Next up on my trip down my musical memory lane, The Pretenders! Chrissie Hynde was who I aspired to be like in my early teens; smart, tough, tell-it-like-it-is woman on her own terms. Their first album was (and still is) an oft-played part of my collection. I won't post my first choice, Precious, due to possibly offensive language. The second, Mystery Achievement, was part of my personal soundtrack for most of the 80s.

(from Wikipedia) The album, Pretenders, was released in January 1980, and was a great success in both the United Kingdom and the U.S., both critically and with chart-topping sales. (Pretenders was subsequently named one of the best albums of all time by VH1 (#52) and Rolling Stone (#155).) The band played the entire album at the noted Heatwave festival in August 1980 near Toronto.
That the Pretenders were led by a hard-rocking woman was no small factor in their early breakthrough. With her trademark dark bangs, dark eyeliner, and dark jeans, Hynde appealed to both genders. And due to, as the 1983 Rolling Stone Record Guide would say, "her sheer authenticity as a three-dimensional woman whose sexuality is completely in sync with a superb rock sensibility," she was able to escape many of the clichéd roles of women in rock music.

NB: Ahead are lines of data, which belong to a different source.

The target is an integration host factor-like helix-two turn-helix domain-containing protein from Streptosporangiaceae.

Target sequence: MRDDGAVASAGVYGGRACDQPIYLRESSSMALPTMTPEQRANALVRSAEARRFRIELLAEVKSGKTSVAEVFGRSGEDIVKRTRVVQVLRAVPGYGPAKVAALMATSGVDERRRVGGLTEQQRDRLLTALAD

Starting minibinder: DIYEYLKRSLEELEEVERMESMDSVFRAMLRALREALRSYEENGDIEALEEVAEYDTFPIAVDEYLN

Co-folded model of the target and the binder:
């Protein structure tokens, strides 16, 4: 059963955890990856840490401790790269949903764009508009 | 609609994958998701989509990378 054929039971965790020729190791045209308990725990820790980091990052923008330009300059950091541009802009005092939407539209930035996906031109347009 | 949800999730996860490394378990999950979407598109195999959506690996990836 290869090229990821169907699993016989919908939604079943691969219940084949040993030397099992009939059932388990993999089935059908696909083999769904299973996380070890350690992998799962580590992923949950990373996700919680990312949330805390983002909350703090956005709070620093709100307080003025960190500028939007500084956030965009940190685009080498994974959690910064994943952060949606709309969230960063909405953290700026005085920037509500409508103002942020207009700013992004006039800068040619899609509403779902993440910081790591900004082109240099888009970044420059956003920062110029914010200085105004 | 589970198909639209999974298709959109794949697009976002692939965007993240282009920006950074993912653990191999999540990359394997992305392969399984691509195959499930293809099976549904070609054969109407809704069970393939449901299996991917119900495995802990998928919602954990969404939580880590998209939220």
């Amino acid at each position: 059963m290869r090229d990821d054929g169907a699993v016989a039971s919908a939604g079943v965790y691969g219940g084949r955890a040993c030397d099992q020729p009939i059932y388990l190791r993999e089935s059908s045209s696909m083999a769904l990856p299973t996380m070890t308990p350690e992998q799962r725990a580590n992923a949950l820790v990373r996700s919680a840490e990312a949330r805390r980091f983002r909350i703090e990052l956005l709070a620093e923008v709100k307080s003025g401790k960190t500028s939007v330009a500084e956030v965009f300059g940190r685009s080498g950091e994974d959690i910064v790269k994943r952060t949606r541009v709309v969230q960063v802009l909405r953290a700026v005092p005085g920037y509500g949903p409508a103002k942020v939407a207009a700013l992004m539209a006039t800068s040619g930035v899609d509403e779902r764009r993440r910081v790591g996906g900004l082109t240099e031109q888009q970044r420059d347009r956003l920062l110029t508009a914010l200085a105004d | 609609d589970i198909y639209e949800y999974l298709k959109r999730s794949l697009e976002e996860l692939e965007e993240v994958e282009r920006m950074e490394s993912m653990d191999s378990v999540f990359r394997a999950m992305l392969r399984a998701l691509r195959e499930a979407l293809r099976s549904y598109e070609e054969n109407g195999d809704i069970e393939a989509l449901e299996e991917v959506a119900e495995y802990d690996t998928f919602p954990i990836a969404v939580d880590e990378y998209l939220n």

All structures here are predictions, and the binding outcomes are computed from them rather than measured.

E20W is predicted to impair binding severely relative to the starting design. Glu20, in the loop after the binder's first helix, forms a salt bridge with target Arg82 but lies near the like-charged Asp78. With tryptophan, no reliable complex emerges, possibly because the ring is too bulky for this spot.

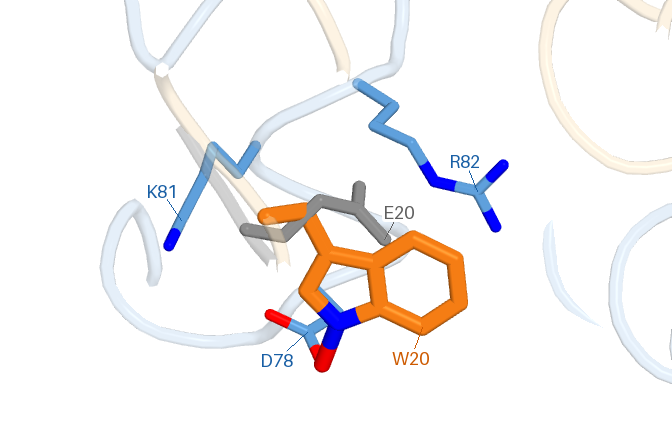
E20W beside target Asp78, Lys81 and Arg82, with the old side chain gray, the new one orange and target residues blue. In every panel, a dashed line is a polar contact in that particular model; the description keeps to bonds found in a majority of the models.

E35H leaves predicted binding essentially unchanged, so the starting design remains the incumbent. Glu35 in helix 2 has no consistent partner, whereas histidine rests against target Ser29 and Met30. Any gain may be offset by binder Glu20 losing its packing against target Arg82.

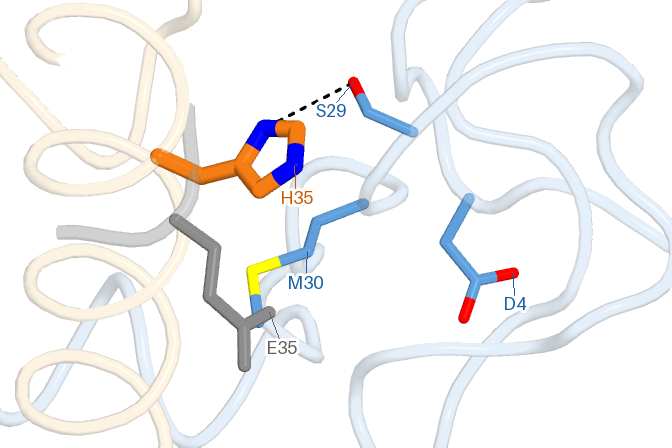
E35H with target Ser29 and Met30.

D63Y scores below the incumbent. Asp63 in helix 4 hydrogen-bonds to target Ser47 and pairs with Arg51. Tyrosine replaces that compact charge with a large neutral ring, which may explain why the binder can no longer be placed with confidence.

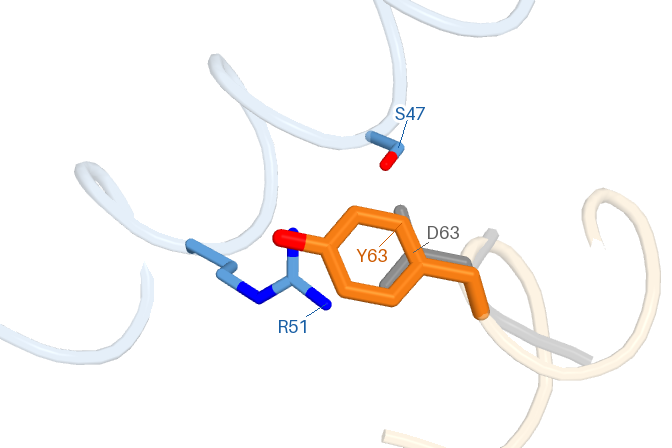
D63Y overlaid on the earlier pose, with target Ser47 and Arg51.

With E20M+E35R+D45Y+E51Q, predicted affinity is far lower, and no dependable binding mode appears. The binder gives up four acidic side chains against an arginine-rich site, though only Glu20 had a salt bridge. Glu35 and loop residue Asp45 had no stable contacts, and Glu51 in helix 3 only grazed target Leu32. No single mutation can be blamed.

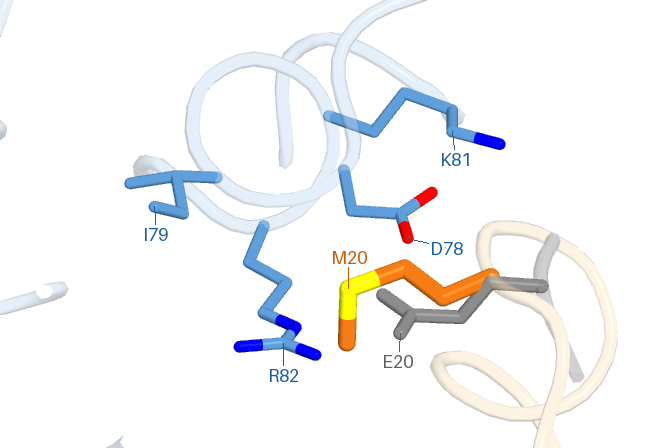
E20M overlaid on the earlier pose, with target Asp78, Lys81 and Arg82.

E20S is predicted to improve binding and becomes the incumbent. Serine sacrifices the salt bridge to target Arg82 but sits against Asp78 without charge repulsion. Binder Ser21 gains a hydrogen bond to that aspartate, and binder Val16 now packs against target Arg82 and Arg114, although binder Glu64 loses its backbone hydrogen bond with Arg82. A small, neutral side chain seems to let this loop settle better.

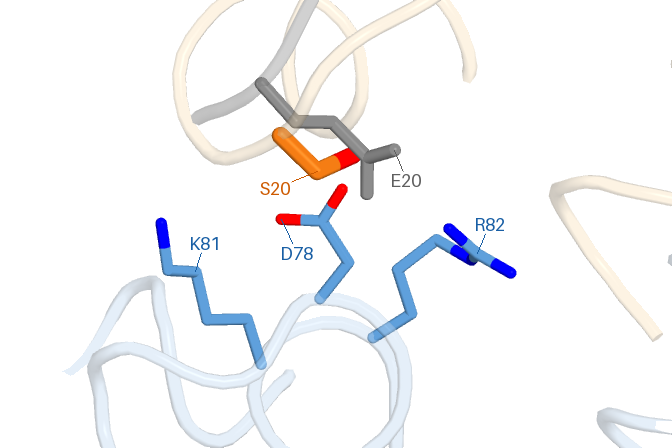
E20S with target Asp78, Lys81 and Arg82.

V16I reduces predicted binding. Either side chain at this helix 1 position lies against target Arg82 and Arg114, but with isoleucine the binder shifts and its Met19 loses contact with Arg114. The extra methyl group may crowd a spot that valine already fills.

Hynde's girl group-influenced vocals were also crucial to the band's success, although the early group was very much an ensemble, adept at playing interlocking musical parts, shifting mood and tempo on cue, and responding to subtle signals from one another. Their recordings were mostly performed live in the studio, with only lead guitar and vocal overdubs. Among the interesting features of the first two albums are casual shifts into odd time signatures, as in the alternating 7/8-4/4 time signature of "Tattooed Love Boys". Another major element of the band's early success was producer Chris Thomas (famed, with engineer Bill Price, for the sound achieved on the Sex Pistols' album, Never Mind the Bollocks). Fans familiar with the band's U.S. chart singles are often unaware of how loud and aggressive the early Pretenders could be, and how loose and experimental some of their early recordings were.






My Trusted MOGs
Love this record.
My Trusted MOGs
Yeah, it just doesn't age. It still sounds fresh and completely rocks!
My Trusted MOGs
That Chrissie Hynde was living with Ray Davies of the Kinks probably had nothing to do with this recoerd???